This summer, the Bahamas will celebrate its 40th year as an independent commonwealth while also presenting its first pavilion in the Venice Biennale. Tavares Strachan, who was born in Nassau, Bahamas, and lives in New York, will represent his homeland by way of the North Pole with an exhibition titled "Polar Eclipse" in the Arsenale.
The 14-channel video that is the main component in "Polar Eclipse" is made up of footage from Strachan's recent trip to the Arctic, in which he retraced the steps of Robert Peary and Matthew Henson. In 1909, Peary and Henson completed the first successful expedition to the North Pole. However, questions linger regarding some details of their journey, specifically if Henson did in fact arrive before Peary (who was possibly suffering from frostbitten toes), and which of the two men planted the American flag.
According to deputy curator Stamatina Gregory, who spoke to A.i.A. on the phone earlier this week, how histories are conceived and adapted over time is a major theme in Strachan's exhibition, as is the capacity to recall and understand events. (Gregory previously worked with Strachan on a 2009 exhibition at the Institute of Contemporary Art, Philadelphia, presenting remnants and documentation of rockets built from natural materials found in the Bahamas that Strachan launched in Nassau.)
In this sense, the Peary-Henson narrative is ripe subject matter for Strachan's ongoing inquiries into ideas of migration and exploration, history and mythology. Henson, an African American, may have been the first person to reach the North Pole, and now Strachan may well be the first Bahamian to do the same—or, at least, the parallel makes a satisfying pronouncement that fits neatly into a retelling of the tale.
Photographic and collage works related to the expedition will also be on view in the pavilion. Featured in the entryway is "Here and Now," a series of neon sculptures that spell out phrases like "I Belong Here," "You Belong Here" and "We Belong Here." They bring to mind the broader social and emotional dynamics of location and affiliation in a postcolonial moment, and the particular construction of place and community at the Biennale.

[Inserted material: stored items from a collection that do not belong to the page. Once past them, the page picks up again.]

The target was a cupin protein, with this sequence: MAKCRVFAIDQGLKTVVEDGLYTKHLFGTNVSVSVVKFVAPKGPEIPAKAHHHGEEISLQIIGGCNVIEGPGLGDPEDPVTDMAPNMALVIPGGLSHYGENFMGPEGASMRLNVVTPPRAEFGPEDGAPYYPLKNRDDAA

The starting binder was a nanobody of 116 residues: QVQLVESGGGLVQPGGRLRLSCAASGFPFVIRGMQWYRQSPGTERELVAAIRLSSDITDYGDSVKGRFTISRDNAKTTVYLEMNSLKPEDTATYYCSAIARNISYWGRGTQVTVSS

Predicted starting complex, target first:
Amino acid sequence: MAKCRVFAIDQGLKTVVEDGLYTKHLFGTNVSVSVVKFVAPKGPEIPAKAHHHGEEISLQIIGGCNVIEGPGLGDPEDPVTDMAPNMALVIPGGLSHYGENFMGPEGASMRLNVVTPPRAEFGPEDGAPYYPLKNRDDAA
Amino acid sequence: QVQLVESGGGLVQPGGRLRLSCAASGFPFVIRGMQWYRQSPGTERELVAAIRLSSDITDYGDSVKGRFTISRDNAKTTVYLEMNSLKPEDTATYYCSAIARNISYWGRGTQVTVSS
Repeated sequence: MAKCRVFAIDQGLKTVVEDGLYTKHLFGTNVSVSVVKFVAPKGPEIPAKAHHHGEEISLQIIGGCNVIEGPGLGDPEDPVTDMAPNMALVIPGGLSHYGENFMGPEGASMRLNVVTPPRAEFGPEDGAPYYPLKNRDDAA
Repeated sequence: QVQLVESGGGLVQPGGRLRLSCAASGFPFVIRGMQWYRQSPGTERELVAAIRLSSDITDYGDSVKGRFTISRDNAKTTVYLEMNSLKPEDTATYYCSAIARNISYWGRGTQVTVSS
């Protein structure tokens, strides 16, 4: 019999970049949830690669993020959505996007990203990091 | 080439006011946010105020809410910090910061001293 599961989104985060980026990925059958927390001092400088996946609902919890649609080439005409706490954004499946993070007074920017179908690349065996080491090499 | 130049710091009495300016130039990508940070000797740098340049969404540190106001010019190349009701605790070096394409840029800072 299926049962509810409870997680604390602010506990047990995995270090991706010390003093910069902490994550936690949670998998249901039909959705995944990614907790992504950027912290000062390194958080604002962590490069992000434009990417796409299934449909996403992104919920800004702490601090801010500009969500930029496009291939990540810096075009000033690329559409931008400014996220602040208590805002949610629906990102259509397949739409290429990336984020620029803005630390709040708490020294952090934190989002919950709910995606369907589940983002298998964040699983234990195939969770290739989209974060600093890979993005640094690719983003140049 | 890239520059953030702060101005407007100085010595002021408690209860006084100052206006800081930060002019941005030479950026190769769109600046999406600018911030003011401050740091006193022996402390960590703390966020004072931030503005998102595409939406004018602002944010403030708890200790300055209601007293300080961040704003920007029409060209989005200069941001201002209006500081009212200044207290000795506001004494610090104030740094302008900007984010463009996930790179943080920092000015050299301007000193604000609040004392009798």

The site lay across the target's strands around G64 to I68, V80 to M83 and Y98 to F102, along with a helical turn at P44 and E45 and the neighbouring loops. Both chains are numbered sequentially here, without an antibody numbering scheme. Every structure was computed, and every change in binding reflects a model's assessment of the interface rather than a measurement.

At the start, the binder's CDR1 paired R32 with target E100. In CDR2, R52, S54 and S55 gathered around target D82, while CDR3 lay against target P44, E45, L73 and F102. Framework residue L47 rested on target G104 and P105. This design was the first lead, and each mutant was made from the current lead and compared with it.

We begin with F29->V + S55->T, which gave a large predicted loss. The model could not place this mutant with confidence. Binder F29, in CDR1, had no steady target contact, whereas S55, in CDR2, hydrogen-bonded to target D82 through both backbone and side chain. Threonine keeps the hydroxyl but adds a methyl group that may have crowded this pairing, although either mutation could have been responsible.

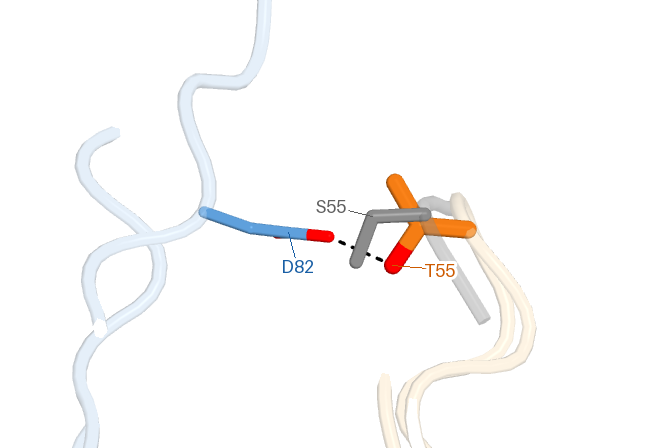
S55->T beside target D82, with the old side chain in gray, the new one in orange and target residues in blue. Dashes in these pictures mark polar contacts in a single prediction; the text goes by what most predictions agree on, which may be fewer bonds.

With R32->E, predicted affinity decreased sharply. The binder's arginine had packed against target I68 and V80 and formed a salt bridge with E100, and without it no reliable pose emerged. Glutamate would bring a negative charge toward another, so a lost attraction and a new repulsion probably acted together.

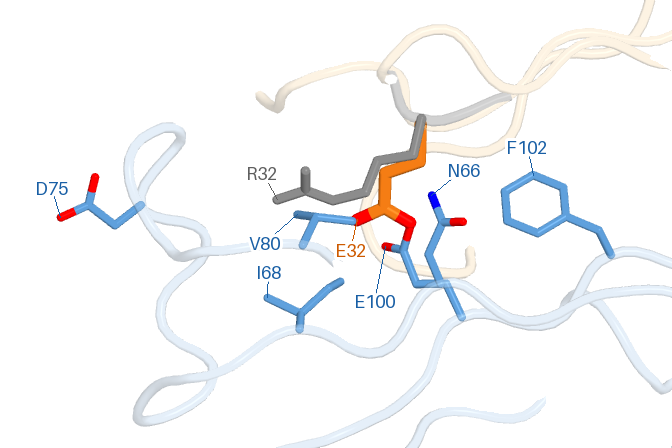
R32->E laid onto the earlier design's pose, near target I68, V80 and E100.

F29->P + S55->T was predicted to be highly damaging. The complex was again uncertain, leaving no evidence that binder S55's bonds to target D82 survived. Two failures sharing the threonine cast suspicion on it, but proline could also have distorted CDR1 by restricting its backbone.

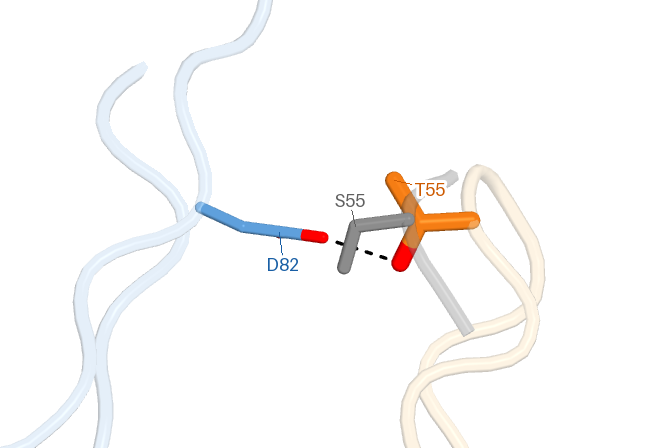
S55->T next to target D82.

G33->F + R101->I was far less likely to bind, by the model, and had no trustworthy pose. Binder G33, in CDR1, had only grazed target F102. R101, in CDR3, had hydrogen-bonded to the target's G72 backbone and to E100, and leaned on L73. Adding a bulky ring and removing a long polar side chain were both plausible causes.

Along with Gregory, the pavilion is co-curated by husband-and-wife pair Robert Hobbs and Jean Crutchfield. Hobbs and Crutchfield organized Strachan's 2011 project Seen/Unseen. This supposed retrospective was not open to the public and its location was kept a secret. Documentation, in the form of a website and catalogue, has been promised.
Strachan is known for projects that use means of scientific investigation and international exchange to artistic ends. For The Distance Between What We Have and What We Want (2006), he shipped a block of ice weighing 4.5 tons (the size of a large elephant) from Alaska to Nassau, where it was displayed in a glass box and kept frozen using solar power. He has undergone cosmonaut training at a Russian facility and established an Aerospace and Sea Exploration Center in the Bahamas.
The Bahamas is one of 10 Biennale first-timers, along with Angola, the Kingdom of Bahrain, the Holy See, the Ivory Coast, the Republic of Kosovo, Kuwait, the Maldives, Paraguay and Tuvalu.
The Venice Biennial runs June 1-Nov. 24. The Bahamas celebrates its 40th independence day on July 10.